Local governments across Canada are not only implementers of the 2030 Agenda, they are also policy makers who deliver direct programs and services to Canadians.”
— Towards Canada’s 2030 Agenda National Strategy, Government of Canada
Edmonton is planning 15-minute cities through districts and pilot parks.
Don’t forget Toronto!
Just remember. You do not have a choice.
It is happening whether people like it or not.
‘Road blocks stopping most motorists from driving through Oxford city centre will divide the city into six "15 minute" neighbourhoods, a county council travel chief has said.
And he insisted the controversial plan would go ahead whether people liked it or not.
People can drive freely around their own neighbourhood and can apply for a permit to drive through the filters, and into other neighbourhoods, for up to 100 days per year. This equates to an average of two days per week.
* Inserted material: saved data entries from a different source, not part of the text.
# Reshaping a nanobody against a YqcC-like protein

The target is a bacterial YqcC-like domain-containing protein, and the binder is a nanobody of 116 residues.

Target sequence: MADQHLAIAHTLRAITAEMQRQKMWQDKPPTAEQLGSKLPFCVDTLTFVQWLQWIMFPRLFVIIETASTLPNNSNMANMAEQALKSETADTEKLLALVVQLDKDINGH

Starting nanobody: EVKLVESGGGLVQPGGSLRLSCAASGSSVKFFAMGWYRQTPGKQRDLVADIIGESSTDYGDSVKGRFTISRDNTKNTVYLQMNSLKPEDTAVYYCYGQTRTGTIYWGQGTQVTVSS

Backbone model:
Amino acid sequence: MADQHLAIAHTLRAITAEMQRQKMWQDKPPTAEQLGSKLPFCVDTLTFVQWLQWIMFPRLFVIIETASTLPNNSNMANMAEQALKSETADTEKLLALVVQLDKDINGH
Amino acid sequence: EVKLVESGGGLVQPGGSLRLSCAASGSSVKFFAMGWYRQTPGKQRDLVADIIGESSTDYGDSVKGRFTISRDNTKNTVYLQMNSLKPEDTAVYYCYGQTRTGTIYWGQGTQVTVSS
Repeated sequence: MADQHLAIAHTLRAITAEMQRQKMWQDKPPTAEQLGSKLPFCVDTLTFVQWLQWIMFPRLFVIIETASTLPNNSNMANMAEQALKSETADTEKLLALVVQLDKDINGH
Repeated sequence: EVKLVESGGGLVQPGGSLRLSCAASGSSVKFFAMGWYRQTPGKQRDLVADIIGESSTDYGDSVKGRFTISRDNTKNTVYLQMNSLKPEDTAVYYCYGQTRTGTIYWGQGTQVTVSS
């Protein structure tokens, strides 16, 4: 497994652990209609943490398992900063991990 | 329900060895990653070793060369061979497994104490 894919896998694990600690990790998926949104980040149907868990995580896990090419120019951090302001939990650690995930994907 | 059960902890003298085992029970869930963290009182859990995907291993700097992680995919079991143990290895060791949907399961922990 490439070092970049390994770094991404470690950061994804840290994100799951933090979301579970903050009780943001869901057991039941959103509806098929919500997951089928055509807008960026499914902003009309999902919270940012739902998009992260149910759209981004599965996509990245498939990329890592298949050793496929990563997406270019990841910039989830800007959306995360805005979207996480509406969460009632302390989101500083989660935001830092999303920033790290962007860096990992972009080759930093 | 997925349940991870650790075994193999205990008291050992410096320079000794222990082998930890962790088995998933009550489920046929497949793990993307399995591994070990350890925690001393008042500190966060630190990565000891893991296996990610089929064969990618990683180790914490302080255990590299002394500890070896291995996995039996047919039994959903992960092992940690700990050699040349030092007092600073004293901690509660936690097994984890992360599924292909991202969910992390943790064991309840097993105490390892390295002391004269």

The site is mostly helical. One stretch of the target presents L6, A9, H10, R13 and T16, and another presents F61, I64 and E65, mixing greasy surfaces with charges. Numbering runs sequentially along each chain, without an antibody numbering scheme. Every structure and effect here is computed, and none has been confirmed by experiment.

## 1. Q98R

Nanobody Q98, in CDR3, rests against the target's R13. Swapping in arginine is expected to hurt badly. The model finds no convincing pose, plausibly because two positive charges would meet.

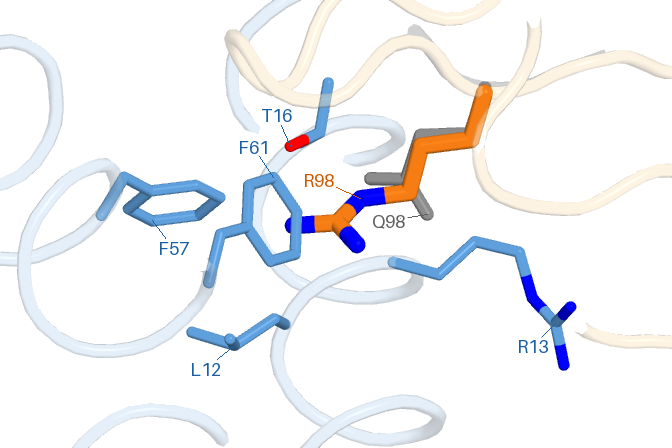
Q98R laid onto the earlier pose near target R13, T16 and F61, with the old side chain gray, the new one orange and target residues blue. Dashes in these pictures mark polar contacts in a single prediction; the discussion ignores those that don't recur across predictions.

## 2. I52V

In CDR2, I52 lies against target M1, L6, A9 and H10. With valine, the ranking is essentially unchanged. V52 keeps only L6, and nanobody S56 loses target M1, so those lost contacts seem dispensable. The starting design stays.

A maximum of three permits a household will be allowed where there are several adults with cars registered to the address.’
— Traffic filters will divide city into "15 minute" neighbourhoods, Oxford Mail
Take into consideration this agenda with Canada’s parallel plans to monitor and control human behaviour through embedded digital social credit systems.
So what is a 15-minute city?
It is a sales pitch predicated on fear. It omits the context of Agenda 2030 Utilitarian and Malthusian “ethical” scoring of human life and ecosystem management.
It declares that your freedoms and human value should be handed over to an unelected few and scored through their inhumane scheme.
They determine how you will live the rest of your life.
Will you comply? Will you sulk in apathy?
Welcome to digital urban gulags — managed by your new supreme overlords.
"Totalitarianism is here, arriving in a glittery rainbow package claiming to save humanity from itself by monitoring, controlling and enslaving it."
Spot on comment and great article. People need to wake up. This is happening all over the U.S. as well. These cities are being built all over the country as we speak.
Stated about Gates 'During the talk, he also stated that reducing the economic standard of living, by targeting consumption and demand, is another method of achieving emission targets.' This is what we are struggling with currently, fighting the bad food, water, air, technology and to top it all insultingly poor medical treatment. Every day is a struggle to avoid the medical disasters set before us.